● DATASET
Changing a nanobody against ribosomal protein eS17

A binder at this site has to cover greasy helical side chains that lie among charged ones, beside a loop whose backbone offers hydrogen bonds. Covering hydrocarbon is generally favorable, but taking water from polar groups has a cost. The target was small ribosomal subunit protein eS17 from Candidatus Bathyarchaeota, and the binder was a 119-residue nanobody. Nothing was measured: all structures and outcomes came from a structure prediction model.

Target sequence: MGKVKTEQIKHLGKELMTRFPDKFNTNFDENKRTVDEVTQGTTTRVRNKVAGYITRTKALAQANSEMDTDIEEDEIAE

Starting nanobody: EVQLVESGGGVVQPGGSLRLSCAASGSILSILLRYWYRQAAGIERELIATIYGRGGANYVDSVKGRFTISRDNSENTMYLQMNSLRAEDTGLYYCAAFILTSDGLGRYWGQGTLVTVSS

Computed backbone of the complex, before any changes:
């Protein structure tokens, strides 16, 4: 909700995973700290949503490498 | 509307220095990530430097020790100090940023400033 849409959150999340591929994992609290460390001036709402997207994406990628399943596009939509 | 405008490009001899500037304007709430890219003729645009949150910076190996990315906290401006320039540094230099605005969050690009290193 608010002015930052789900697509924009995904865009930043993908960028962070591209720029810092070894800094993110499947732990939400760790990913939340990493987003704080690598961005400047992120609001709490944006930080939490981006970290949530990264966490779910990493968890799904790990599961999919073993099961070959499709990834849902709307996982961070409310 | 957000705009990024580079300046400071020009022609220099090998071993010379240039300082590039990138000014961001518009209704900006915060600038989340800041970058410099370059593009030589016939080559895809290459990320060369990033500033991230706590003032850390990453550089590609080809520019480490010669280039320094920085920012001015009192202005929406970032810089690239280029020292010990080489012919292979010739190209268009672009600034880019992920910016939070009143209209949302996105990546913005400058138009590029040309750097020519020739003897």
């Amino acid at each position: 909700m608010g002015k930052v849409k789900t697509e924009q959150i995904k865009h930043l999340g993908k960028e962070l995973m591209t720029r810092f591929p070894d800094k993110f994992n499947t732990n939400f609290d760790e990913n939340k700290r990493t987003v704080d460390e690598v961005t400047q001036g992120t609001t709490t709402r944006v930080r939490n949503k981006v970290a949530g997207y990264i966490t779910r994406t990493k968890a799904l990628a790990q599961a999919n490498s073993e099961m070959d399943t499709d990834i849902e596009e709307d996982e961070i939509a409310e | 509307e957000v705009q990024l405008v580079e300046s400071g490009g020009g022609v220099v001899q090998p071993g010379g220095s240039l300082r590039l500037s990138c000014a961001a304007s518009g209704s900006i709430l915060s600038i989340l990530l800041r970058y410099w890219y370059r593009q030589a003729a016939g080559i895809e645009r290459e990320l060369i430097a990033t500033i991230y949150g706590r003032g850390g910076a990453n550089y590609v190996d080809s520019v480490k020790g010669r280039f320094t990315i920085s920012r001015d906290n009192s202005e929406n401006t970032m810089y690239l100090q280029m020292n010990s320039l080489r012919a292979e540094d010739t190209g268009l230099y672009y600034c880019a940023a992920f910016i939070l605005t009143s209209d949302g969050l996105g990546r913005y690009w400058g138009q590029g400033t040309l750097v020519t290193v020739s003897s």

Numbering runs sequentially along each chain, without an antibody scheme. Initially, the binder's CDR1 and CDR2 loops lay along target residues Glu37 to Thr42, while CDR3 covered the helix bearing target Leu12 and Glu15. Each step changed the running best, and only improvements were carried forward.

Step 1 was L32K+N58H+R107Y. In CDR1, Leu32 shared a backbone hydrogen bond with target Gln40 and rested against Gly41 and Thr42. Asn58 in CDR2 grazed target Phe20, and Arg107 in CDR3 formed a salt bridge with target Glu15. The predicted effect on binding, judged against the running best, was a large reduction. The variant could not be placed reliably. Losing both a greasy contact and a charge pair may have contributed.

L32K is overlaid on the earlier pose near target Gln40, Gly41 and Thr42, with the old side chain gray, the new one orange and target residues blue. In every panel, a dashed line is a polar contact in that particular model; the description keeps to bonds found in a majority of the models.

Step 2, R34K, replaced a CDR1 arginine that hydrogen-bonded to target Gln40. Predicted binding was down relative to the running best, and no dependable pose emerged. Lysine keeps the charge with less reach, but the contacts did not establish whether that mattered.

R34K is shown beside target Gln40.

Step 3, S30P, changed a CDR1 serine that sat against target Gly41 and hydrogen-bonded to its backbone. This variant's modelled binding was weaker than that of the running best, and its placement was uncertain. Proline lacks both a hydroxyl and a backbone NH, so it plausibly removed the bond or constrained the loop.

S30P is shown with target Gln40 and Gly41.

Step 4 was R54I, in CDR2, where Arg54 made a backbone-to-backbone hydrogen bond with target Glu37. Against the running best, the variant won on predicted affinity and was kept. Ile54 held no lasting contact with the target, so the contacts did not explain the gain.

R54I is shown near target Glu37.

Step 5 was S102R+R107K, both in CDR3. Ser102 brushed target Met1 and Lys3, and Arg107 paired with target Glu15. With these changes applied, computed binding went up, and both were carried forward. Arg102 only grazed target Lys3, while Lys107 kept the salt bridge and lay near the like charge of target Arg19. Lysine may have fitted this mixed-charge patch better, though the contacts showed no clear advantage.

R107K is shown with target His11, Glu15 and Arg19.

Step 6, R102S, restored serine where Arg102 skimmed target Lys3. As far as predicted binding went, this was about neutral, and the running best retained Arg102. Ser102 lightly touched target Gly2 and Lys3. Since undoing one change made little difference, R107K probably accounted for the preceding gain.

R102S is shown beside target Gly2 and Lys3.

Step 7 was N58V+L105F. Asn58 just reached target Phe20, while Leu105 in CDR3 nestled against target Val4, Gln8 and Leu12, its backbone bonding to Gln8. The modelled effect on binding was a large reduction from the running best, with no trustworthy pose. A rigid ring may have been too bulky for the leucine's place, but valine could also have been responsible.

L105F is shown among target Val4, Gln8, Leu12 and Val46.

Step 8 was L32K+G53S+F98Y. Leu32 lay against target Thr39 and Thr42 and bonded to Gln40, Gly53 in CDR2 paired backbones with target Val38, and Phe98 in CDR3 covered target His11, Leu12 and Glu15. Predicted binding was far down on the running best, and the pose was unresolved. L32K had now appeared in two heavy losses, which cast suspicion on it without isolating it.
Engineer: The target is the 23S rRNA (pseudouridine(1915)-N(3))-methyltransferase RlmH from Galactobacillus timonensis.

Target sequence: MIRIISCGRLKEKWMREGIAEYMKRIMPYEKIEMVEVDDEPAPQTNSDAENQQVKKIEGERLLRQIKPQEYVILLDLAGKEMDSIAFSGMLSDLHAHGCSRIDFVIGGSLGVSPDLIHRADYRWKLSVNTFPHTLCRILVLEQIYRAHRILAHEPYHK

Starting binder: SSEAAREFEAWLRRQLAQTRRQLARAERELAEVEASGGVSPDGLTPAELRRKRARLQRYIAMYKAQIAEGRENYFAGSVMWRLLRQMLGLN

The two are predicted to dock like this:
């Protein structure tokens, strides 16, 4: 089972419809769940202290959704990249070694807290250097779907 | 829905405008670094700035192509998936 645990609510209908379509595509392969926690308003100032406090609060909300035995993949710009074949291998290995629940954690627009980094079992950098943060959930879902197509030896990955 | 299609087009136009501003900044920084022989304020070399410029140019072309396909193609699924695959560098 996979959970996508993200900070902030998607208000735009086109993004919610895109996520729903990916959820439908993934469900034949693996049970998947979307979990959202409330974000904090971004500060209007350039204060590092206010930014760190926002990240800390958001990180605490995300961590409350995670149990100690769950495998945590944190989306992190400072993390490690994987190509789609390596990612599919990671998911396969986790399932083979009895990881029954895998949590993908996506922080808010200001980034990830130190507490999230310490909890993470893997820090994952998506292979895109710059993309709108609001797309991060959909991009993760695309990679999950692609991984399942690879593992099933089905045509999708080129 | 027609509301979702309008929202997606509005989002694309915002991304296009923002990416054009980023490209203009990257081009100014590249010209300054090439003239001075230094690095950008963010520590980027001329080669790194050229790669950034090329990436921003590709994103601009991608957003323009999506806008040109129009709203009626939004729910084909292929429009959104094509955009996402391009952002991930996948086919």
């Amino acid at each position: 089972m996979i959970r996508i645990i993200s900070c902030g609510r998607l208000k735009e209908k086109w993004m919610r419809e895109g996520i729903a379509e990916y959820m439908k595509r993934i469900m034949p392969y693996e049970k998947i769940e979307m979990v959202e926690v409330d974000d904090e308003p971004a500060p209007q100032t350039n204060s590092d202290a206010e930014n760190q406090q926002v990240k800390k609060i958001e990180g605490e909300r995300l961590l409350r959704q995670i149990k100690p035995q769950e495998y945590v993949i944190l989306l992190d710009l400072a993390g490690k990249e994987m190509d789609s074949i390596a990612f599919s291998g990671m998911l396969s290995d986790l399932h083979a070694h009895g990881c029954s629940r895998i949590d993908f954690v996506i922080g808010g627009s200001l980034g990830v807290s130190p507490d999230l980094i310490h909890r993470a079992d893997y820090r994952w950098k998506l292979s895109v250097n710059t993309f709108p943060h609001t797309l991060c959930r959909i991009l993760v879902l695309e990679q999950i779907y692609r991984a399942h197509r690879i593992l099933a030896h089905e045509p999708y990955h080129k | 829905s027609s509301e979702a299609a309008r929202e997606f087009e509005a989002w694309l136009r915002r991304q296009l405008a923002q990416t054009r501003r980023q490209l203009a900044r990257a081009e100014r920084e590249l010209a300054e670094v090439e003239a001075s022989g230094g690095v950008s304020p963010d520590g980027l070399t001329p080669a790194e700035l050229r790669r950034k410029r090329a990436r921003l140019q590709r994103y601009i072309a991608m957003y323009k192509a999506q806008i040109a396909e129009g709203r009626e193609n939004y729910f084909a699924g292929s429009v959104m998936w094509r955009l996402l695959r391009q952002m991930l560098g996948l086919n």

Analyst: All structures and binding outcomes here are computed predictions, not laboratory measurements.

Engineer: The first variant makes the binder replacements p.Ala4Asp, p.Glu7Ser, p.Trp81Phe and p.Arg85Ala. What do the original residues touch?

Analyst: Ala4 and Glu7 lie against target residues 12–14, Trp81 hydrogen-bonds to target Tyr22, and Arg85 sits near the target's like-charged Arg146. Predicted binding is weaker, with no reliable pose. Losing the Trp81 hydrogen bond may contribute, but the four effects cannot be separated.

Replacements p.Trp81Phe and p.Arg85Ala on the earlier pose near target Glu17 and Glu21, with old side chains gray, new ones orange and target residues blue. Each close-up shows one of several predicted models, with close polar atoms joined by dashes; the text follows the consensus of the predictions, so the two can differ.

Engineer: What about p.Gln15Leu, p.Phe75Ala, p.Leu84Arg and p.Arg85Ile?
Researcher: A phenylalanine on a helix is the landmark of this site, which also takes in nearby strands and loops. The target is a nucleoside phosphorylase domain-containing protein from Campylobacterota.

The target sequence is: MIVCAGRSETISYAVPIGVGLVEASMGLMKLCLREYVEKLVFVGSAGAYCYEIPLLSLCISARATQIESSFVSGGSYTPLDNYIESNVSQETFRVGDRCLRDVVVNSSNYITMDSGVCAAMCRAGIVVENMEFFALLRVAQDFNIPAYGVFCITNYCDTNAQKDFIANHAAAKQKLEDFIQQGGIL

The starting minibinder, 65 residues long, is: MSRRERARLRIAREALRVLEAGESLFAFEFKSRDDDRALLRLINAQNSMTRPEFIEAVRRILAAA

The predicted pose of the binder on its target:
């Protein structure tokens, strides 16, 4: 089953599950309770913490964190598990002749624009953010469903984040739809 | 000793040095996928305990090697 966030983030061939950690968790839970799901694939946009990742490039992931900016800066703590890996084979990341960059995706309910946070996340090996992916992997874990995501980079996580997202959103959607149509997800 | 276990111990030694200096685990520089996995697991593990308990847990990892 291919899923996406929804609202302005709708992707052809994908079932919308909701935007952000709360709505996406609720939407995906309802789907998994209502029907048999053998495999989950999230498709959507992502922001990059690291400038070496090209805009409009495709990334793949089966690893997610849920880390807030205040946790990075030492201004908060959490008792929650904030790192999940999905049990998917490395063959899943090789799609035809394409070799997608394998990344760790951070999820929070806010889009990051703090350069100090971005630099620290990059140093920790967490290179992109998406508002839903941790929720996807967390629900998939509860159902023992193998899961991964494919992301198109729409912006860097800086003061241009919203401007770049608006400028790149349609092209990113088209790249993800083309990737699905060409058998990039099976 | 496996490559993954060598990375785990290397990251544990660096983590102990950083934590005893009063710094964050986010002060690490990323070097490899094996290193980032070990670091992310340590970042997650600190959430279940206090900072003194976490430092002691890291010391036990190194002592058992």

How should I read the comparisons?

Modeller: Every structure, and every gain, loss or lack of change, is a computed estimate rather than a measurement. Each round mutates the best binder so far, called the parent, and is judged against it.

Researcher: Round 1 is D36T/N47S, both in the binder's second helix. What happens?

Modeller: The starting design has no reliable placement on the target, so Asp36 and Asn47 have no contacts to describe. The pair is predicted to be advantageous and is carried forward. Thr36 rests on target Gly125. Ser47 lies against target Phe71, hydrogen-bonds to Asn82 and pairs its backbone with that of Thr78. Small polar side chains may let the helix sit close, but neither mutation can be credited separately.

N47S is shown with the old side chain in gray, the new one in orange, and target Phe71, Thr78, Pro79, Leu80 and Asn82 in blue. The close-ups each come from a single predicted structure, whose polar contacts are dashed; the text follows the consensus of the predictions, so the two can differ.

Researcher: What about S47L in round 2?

● TASK PROMPT
Within the data above, find the lines that contain the word "loops" and copy each of them.

● YOUR SOLUTION
Numbering runs sequentially along each chain, without an antibody scheme. Initially, the binder's CDR1 and CDR2 loops lay along target residues Glu37 to Thr42, while CDR3 covered the helix bearing target Leu12 and Glu15. Each step changed the running best, and only improvements were carried forward.
Researcher: A phenylalanine on a helix is the landmark of this site, which also takes in nearby strands and loops. The target is a nucleoside phosphorylase domain-containing protein from Campylobacterota.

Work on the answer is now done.